Moi, je venais de quitter l'Inde, quelques jours auparavant, et j'étais déjà dans un sale état. C'est là-bas que mon tsunami à moi avait commencé. A Bangalore, j'étais allé voir un petit bout de un an, plein de vie, malgré sa différence (il lui manque une main). Petit bout qui deviendrait par la suite mon filleul adoré et chéri. Je me souviens du début de la vague d'angoisses en Inde, à l'idée de ne pas pouvoir trouver de parents pour un enfant aussi merveilleux.

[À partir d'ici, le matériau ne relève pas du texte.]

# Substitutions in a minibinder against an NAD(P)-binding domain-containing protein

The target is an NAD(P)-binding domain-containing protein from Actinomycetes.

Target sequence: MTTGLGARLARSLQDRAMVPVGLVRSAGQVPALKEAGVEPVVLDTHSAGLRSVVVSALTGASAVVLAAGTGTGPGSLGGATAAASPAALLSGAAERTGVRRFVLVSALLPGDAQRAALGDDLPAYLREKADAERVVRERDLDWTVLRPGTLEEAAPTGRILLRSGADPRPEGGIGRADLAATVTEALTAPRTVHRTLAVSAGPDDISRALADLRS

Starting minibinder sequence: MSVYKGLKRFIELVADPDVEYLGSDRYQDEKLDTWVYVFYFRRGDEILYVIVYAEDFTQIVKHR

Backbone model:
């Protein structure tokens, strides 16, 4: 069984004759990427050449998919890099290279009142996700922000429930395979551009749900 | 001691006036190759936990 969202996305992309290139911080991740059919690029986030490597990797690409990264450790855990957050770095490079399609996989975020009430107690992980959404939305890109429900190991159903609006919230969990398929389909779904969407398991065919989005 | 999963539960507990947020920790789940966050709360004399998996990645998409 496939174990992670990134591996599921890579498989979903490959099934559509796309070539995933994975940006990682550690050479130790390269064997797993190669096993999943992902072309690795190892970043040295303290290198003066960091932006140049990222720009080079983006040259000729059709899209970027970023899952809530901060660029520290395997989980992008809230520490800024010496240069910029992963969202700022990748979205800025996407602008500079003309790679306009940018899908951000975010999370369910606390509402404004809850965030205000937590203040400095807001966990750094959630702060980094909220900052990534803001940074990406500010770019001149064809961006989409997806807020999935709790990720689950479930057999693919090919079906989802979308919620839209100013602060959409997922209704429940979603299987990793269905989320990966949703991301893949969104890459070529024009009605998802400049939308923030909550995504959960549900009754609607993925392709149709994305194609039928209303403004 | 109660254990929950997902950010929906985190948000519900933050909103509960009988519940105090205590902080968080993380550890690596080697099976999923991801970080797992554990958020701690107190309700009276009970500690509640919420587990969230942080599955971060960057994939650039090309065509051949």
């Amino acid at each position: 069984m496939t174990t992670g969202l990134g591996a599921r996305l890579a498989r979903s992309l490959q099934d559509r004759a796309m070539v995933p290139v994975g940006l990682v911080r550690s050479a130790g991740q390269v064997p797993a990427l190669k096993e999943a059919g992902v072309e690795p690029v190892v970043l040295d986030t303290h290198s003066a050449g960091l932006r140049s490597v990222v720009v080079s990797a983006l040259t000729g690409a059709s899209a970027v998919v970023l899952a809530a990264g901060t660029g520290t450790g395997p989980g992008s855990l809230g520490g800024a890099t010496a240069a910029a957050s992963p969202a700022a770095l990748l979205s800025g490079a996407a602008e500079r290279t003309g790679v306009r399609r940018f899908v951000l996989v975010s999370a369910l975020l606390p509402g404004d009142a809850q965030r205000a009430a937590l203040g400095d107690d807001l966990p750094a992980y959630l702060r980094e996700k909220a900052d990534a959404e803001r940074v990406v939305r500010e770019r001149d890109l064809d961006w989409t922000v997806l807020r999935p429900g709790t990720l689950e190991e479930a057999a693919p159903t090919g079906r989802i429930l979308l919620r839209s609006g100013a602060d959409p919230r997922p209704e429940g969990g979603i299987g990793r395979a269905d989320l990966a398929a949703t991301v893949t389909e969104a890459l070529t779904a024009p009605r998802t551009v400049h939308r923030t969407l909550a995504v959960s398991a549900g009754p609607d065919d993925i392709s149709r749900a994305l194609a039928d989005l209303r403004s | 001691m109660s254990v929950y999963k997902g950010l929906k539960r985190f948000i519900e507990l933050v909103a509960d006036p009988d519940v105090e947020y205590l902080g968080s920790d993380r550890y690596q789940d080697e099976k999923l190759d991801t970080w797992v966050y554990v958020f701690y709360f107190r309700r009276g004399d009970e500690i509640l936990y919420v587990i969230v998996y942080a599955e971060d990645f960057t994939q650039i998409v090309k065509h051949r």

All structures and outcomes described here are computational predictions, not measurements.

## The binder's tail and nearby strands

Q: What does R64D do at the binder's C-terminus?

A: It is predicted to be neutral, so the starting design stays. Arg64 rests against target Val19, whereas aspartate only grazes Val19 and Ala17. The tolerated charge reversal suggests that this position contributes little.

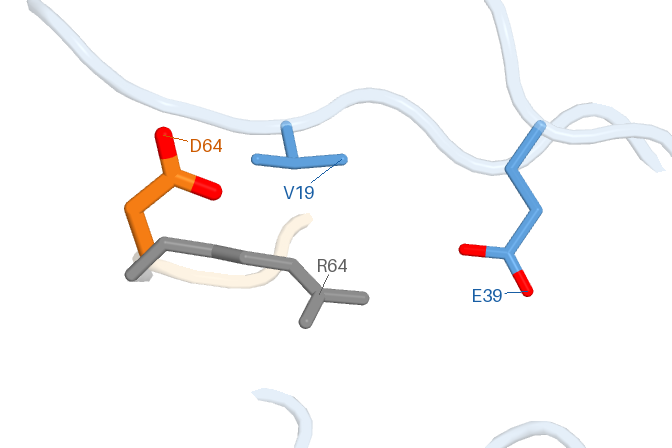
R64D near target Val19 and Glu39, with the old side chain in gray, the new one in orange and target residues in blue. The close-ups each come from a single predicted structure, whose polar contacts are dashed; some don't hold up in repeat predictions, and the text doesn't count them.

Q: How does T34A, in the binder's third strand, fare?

Mais heureusement que les informations que l'on m'envoyait de France à ce sujet étaient rassurantes.
Et il y avait cette autre vague qui m'avait complètement envahie, celle de la présence dans ma tête de ce bébé qui m'avait possédée, et qui deviendrait par la suite ma fille . Mon tsunami à moi, oui, Sagarika, son prénom indien, veut dire vague d'eau. Et jusqu'à aujourd'hui, ma Scarlett adore toujours autant l'eau et la vitesse...
C'était ma première "mission" sur le terrain pour EdE, pour pouvoir faire adopter mon filleul, exclusivement, et qui m'avait amené sans que je le sache vers ma fille. Le tsunami qui changea ma vie à tout jamais car c'était aussi le début de mon engagement "pour de vrai" dans ce travail de bénévolat. Et rien de mieux que le terrain pour comprendre l'utilité de ce travail et trouver la passion.
Les images de la force du cataclysme que je voyais à la télé reflétaient les vagues qui avaient emporté mon esprit depuis mon séjour à Bangalore. Et la douleur de ces familles tamoules était épouvantable pour moi, tant l'Inde était encore présente dans mon esprit.
A chaque fois que je revois ces images, je repense à cette période charnière de ma vie. J'avais basculé vers ma nouvelle vie, emportée par ces vagues d'angoisses, de stress et d'amour. C'est un peu ça mon boulot de bénévole à EdE, oui, des monstrueuses vagues d'angoisses, de stress et d'amour. Souvent j'ai peur de m'y noyer, souvent aussi, et heureusement d'ailleurs, j'arrive à surfer dessus. Mais le basculement n'est jamais loin, sport à haute voltige...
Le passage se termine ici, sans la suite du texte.